J’ai compris que Jésus était le seul à qui je pouvais demander d’être préférée ; pas aux professeurs, pas aux amis
Annamaria (Milan)

Cher don Carron,
Je veux te raconter ce que j’ai vécu ces derniers mois. Il s’agit d’une expérience concrète et bien réelle. En mars, j’ai quitté Milan pour Paris où j’allais faire mon stage et des recherches pour mon mémoire. J'ai passé des mois incroyables : j'ai rencontré des amis qui m'ont aidée à avancer dans mes projets et dans ma vie. Par exemple, un professeur, dont j’avais fait la connaissance tout à fait par hasard, m'a conseillé d’approfondir le plus possible ma passion pour ce que j'étudie, et m'a poussée à regarder avec autant de profondeur tous les aspects de ma vie, au quotidien. Je lui ai fait rencontrer mes amis du CLU, je l'ai invité à dîner chez moi et, sans avoir rien fait de particulier, j'ai découvert ce que signifie le fait d’être ‘préférée’. Au fil des mois, j'ai bâti mon avenir d'une manière inattendue. J’étais consciente du Mystère qui m’accompagnait, se proposant chaque jour à moi, sous des formes différentes : nouveaux amis, nouveaux colocataires, adultes qui sont devenus très vite des amis et des compagnons sur mon chemin de vie.

En juin, je suis rentrée à Milan avec une richesse que je n'avais pas cherchée et qui m’avait été donnée avec une gratuité inattendue, mystérieuse. De retour à la « normalité », mon seul but était de raconter (ou plutôt de crier) à tout le monde ce que j’avais vécu, et cette énorme expérience de la ‘préférence’. Je me suis donc remise à faire les choses que j'avais quittées en partant, mais ma rentrée a été complètement différente de mes attentes : les examens, les amis, la vie quotidienne ne me semblaient plus les mêmes, n’étaient pas au niveau de la beauté et de l’intensité que je venais de vivre.
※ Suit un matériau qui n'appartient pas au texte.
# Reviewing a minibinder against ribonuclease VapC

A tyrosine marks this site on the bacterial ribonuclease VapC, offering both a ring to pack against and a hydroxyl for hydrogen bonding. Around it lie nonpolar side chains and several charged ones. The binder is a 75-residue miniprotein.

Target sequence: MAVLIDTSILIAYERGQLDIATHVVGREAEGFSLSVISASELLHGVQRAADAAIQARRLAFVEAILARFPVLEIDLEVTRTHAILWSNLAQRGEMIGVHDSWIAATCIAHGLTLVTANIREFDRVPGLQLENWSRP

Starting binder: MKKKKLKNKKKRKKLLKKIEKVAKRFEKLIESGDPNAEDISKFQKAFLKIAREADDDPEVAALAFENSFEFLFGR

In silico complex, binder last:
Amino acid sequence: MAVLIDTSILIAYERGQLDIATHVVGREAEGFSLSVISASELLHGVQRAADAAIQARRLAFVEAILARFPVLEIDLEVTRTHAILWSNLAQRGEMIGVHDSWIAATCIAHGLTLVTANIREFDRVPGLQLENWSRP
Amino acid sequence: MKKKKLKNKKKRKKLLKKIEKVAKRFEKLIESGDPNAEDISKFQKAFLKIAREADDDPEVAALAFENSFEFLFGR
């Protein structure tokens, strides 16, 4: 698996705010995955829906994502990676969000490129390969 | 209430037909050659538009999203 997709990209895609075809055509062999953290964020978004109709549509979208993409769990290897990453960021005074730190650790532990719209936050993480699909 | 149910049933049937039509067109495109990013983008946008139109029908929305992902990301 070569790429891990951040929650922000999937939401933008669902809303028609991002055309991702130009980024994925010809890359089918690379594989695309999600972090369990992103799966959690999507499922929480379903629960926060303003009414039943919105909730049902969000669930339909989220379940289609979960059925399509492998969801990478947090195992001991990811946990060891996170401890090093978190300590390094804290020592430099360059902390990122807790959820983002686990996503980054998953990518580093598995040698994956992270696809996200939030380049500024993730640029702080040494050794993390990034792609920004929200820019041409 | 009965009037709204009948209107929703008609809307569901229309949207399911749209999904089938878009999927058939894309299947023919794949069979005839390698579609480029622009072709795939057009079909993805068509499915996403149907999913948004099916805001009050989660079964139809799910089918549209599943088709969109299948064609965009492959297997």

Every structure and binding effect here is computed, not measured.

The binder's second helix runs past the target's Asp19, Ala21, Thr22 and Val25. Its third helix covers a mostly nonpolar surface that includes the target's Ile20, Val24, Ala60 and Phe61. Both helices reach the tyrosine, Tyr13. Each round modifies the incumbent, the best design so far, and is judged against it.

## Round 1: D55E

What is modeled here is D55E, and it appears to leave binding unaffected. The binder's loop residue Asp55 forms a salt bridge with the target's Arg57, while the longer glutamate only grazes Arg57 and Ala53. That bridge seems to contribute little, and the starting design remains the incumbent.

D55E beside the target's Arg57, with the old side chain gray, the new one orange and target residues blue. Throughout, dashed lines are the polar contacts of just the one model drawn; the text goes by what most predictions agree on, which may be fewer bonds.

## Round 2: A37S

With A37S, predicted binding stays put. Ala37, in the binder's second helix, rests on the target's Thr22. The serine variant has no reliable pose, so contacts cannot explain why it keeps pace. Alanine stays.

J'étais triste et déçue.

Moi qui aurais voulu crier au monde entier la beauté et la grâce que j'avais découvertes et qui étaient entrées dans ma vie, je n’y arrivais pas : mes amis ne semblaient pas intéressés par mon expérience. J'ai passé des jours et des jours pleins de tristesse et de colère ; j'avais l'impression de ne plus être chez moi. Je ne me sentais plus à ma place dans un endroit qui, pourtant, avait énormément contribué à ma croissance en tant que personne ; je ne me sentais pas ‘préférée’, alors que j’étais dans ma ville avec mes meilleurs amis. Je commençais à vivre dans une indifférence totale. J'avais eu la prétention de vouloir dire : « Voilà ! Je suis là, moi, et j'ai beaucoup de choses à raconter… Ecoutez-moi ! ».
Alors, j'ai décidé d'appeler mon père et de lui confier mes états d’âme : « Est-ce que c’est mal d’avoir besoin d’être préférée ? Est-ce une prétention que j’ai envers les autres ? » Il m'a répondu que non, que c'était normal, mais qu’il n’y en a qu’Un qui puisse nous préférer. Et j’ai compris que Jésus était le seul à qui je pouvais demander d’être préférée ; pas aux professeurs, pas aux amis.

Cette préférence ne dépend pas du lieu où j’habite, ni des personnes qui m’entourent, ni des circonstances. Je désire que la source de cette vitalité et de cette préférence soit constante dans ma vie, soit source de certitude ; qu’elle ne dépende pas de mes efforts personnels ni des autres, mais de la certitude de ce que j’ai rencontré et que je veux appeler par son nom en lui donnant un visage très clair : Jésus-Christ.